Jadi, tahap pendisplinan sudah bisa masuk. Yakni dengan denda nilainya Rp 100 ribu sampai 150 ribu untuk warga yang tak pakai masker di tempat umum,” ujar Ridwan Kamil yang akrab disapa Emil di acara Konferensi Pers, Senin (13/7). (ayopurwakarta.com 13/07/2020).

Kebijakan ini dikeluarkan lantaran sudah banyak warga yang tidak memakai masker dalam beraktivitasnya. Padahal saat ini masih dalam AKB (Adaptasi Kebiasaan baru), artinya pakai masker harus menjadi kebiasaan baru.
Namun Efektifkah Regulasi Ini?.

Adanya sanksi bagi yang tidak memakai masker bertujuan untuk meningkatkan kedisiplinan masyaraknat terhadap protokol kesehatan. Namun, efektifkah sanksi ini?

Mengingat protokol kesehatan bukan hanya berbicara masalah penggunaan masker saja, masih ada yang lainnya yaitu jaga jarak dan Perilaku Hidup Bersih dan Sehat (PHBS).

Apalagi jika kita melihat kebijakan yang diberlakukan pemerintah seperti pembukaan kembali mall, tempat wisata, pasar, transportasi dan pusat-pusat ekonomi lainnya yang menciptakan kerumunan masa. Seperti, berjejal di antrean loker tiket, juga berdempet-dempetan di pasar tradisional.

Maka dari itu, kebijakan membuka kembali pusat ekonomi adalah kebijakan yang kontraproduktif terhadap penyebaran covid-19.

Karena pastinya sangat sulit untuk bisa menjaga jarak di area padat manusia. Walaupun sudah memakai masker, potensi penularan pun masih besar karena mereka bersentuhan.

Selanjutnya, dalam protokol kesehatan pun mengharuskan kita untuk PHBS. Perilaku hidup bersih yang menjadi salah satu pedoman agar terhindar dari virus pun bukan tanpa masalah. Selain karena kesadaran masyarakat nya yang kurang akan kebersihan.
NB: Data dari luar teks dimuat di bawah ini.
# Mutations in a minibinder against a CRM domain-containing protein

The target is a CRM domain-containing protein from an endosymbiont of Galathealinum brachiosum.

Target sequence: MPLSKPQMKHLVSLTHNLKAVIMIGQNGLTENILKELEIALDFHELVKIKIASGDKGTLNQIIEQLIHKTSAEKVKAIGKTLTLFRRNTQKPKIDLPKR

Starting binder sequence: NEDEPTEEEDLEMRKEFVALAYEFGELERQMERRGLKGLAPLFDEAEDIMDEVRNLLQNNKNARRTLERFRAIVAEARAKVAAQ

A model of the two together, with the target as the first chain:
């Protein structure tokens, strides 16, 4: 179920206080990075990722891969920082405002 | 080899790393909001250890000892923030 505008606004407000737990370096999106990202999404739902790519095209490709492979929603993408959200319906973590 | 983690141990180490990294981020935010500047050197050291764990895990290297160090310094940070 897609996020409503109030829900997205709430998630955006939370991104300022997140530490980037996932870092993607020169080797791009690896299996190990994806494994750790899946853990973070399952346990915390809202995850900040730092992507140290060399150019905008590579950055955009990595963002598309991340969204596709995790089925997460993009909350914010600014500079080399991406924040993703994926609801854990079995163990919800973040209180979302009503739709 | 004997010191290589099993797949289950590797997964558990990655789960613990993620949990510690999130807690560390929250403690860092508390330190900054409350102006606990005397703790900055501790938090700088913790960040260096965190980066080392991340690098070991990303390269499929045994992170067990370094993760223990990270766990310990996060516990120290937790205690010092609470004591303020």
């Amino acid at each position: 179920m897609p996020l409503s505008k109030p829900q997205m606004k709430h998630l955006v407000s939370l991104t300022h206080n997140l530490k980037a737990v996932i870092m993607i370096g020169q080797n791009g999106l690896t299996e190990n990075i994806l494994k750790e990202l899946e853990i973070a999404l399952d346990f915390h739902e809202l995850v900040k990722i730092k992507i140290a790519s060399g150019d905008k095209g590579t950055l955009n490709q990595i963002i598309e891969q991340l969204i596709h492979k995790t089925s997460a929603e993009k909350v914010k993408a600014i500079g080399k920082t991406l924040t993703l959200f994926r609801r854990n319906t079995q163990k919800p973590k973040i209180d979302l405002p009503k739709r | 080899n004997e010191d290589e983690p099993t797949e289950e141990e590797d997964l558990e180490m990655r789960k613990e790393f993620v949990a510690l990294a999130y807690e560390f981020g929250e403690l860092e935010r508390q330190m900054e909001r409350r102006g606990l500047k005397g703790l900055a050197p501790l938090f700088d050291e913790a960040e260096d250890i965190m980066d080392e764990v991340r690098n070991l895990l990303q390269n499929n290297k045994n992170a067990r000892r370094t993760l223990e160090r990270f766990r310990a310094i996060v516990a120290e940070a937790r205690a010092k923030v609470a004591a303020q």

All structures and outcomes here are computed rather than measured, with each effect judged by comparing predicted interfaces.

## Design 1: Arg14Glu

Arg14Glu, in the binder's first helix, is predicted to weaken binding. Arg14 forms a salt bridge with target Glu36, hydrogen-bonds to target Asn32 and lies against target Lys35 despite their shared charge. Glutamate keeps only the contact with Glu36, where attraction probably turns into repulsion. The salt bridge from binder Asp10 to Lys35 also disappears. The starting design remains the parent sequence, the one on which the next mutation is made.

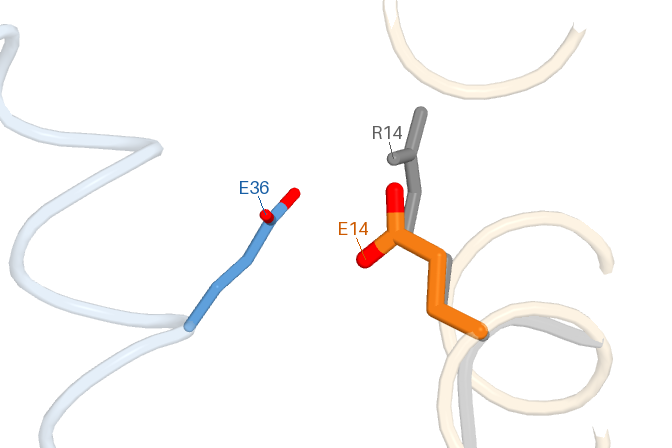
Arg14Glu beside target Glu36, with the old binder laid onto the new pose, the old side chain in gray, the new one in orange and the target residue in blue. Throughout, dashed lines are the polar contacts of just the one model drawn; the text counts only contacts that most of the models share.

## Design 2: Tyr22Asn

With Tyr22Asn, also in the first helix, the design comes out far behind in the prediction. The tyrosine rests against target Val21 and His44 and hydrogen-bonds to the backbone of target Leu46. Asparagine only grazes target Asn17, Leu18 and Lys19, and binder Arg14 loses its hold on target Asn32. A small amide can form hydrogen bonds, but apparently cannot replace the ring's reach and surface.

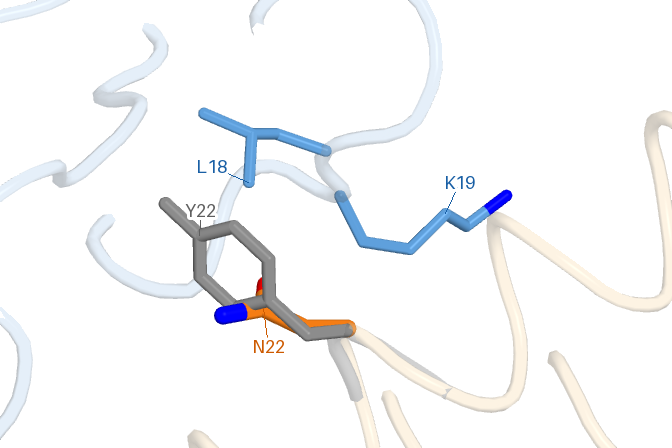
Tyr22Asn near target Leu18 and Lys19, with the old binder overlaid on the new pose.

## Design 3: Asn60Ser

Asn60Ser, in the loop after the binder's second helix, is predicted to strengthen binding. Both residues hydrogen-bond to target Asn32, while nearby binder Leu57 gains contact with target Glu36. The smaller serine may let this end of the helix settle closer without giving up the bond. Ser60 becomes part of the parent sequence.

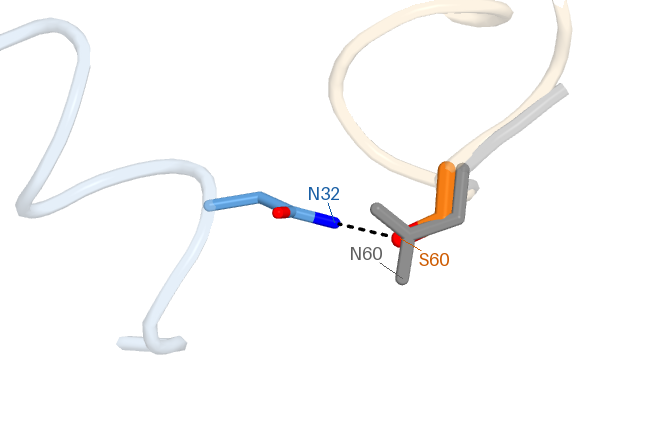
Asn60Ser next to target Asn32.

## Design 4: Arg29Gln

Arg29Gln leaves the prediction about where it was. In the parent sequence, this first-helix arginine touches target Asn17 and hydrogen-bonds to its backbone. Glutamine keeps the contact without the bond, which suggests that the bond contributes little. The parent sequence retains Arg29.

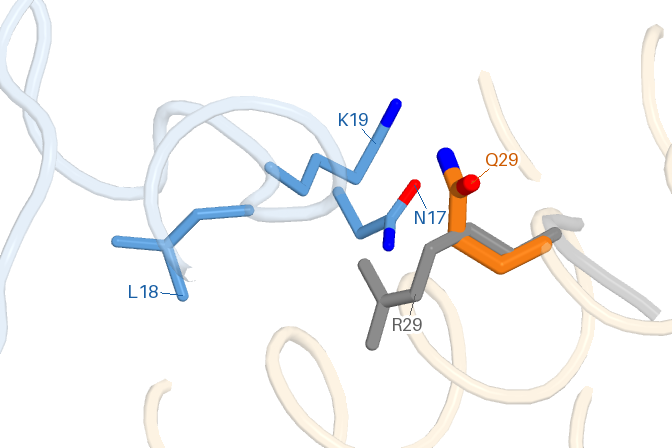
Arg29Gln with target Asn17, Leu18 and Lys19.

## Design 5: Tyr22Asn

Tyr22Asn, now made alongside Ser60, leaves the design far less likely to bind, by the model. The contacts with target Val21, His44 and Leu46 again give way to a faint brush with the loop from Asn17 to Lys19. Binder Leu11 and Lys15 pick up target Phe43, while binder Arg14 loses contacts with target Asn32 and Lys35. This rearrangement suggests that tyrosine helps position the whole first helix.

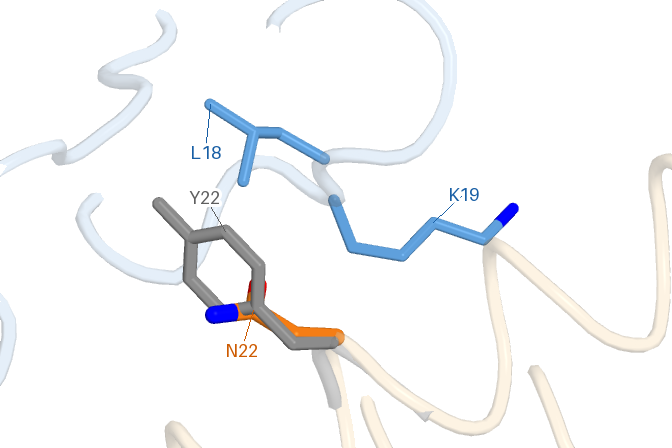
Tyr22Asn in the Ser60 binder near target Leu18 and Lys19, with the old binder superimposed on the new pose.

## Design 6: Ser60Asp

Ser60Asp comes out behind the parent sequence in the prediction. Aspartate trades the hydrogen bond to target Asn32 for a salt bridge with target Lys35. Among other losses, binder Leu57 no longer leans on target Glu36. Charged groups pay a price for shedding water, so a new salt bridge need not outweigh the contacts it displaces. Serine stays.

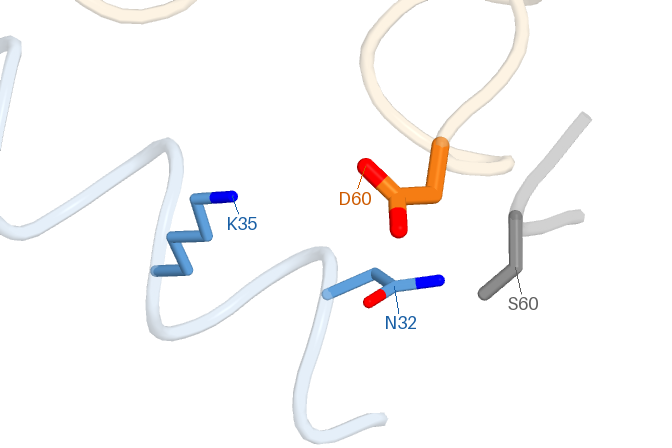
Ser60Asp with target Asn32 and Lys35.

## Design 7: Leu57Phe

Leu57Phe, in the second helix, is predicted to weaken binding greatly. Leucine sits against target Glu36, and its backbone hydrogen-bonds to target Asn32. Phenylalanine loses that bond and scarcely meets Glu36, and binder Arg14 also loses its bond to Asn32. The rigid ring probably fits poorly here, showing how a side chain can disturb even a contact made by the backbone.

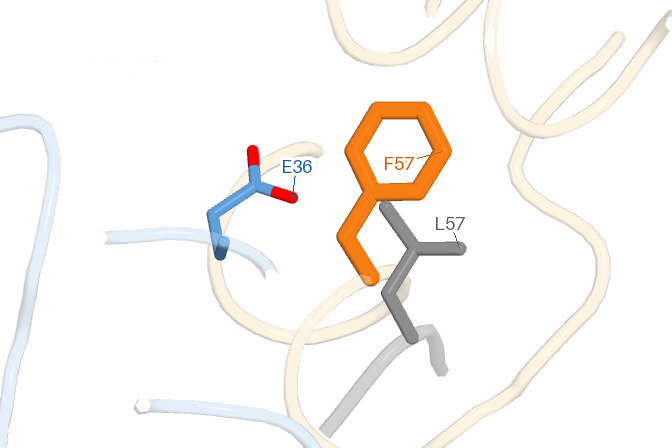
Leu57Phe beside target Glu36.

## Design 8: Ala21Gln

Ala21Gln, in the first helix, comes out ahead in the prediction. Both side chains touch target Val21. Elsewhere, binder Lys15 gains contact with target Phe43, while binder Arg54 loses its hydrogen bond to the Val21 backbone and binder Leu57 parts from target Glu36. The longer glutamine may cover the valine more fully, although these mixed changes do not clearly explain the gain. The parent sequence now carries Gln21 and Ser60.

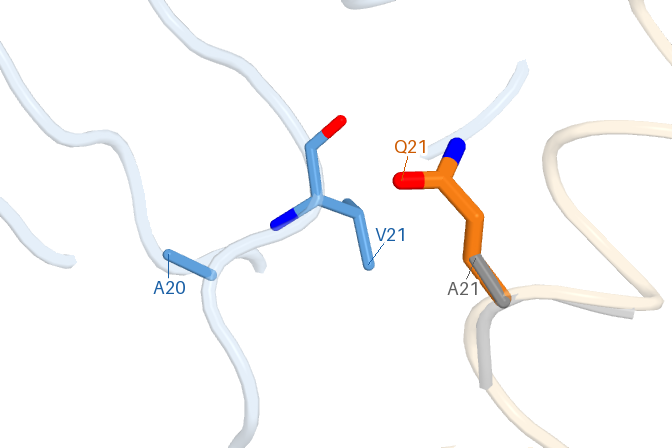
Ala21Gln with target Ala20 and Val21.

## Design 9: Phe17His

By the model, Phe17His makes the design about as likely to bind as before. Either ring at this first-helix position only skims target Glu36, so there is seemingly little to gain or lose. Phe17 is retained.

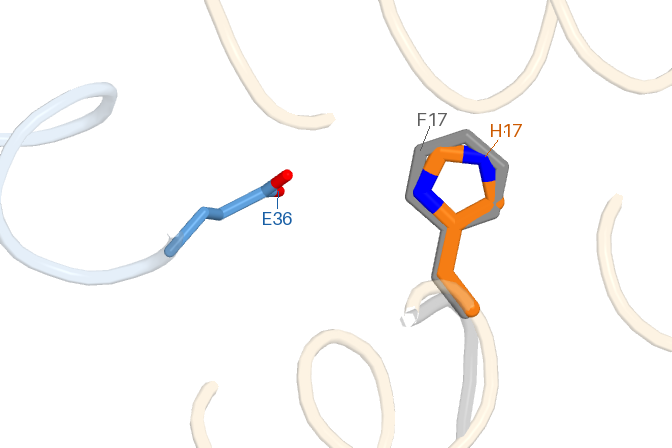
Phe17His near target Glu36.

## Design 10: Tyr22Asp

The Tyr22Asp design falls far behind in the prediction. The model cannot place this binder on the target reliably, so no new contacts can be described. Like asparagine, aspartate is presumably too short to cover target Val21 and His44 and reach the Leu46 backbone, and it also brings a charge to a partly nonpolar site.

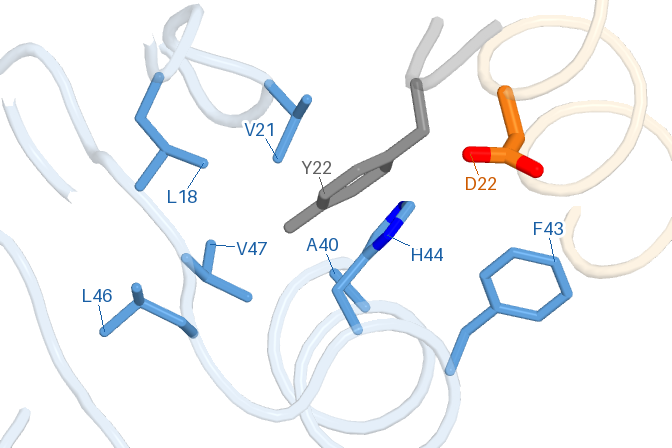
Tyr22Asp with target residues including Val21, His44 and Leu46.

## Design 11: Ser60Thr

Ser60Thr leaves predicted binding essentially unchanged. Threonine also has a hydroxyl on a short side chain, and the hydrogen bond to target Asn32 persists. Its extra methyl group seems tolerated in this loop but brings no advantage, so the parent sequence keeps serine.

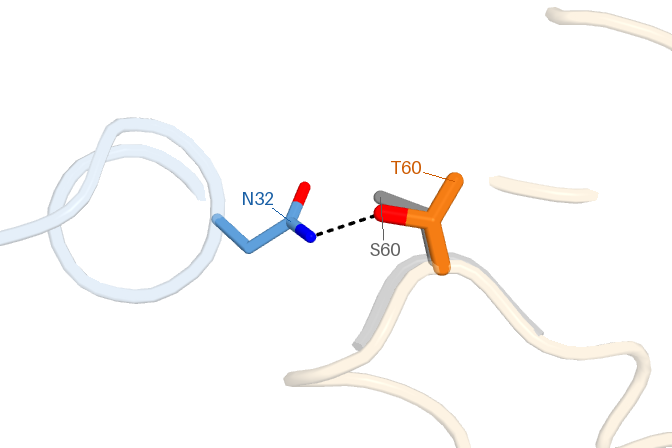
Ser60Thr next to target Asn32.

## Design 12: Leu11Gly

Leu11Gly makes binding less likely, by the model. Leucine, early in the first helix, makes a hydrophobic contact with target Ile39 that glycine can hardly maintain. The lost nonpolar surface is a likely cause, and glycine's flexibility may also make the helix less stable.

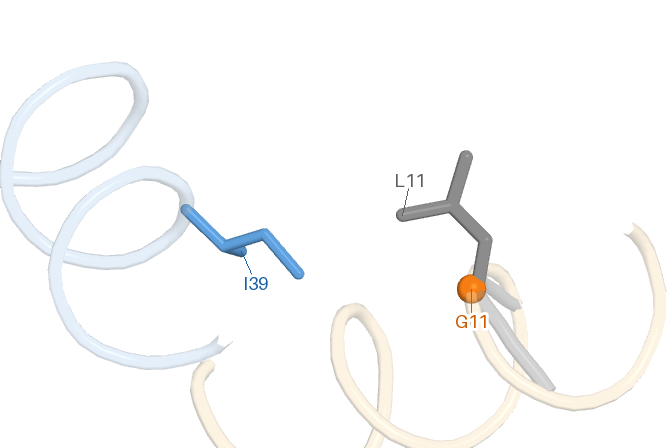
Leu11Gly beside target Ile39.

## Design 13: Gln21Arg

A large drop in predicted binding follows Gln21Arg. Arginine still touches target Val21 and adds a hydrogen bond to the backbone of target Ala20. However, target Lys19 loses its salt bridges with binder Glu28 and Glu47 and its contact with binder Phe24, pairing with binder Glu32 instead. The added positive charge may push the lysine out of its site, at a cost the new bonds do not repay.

Kita pun dihadapkan pada permasalahan PDAM yang pelik. Banyak warga yang tak bisa mengakses air bersih. Jika begitu bagaimana mungkin mereka hidup bersih, sedangkan air bersih pun sulit didapat?

Begitupun protokol kesehatan tentang Hidup Sehat. Kesehatan berkaitan dengan pola makan dan pola hidup seseorang.

Kemiskinan yang terus bertambah besar pastilah dibarengi dengan gizi yang buruk. Bagaimana bisa rakyat miskin memikirkan makanan jenis apa yang harus mereka konsumsi, sedangkan setiap hari saja mereka belum tentu makan sehari tiga kali.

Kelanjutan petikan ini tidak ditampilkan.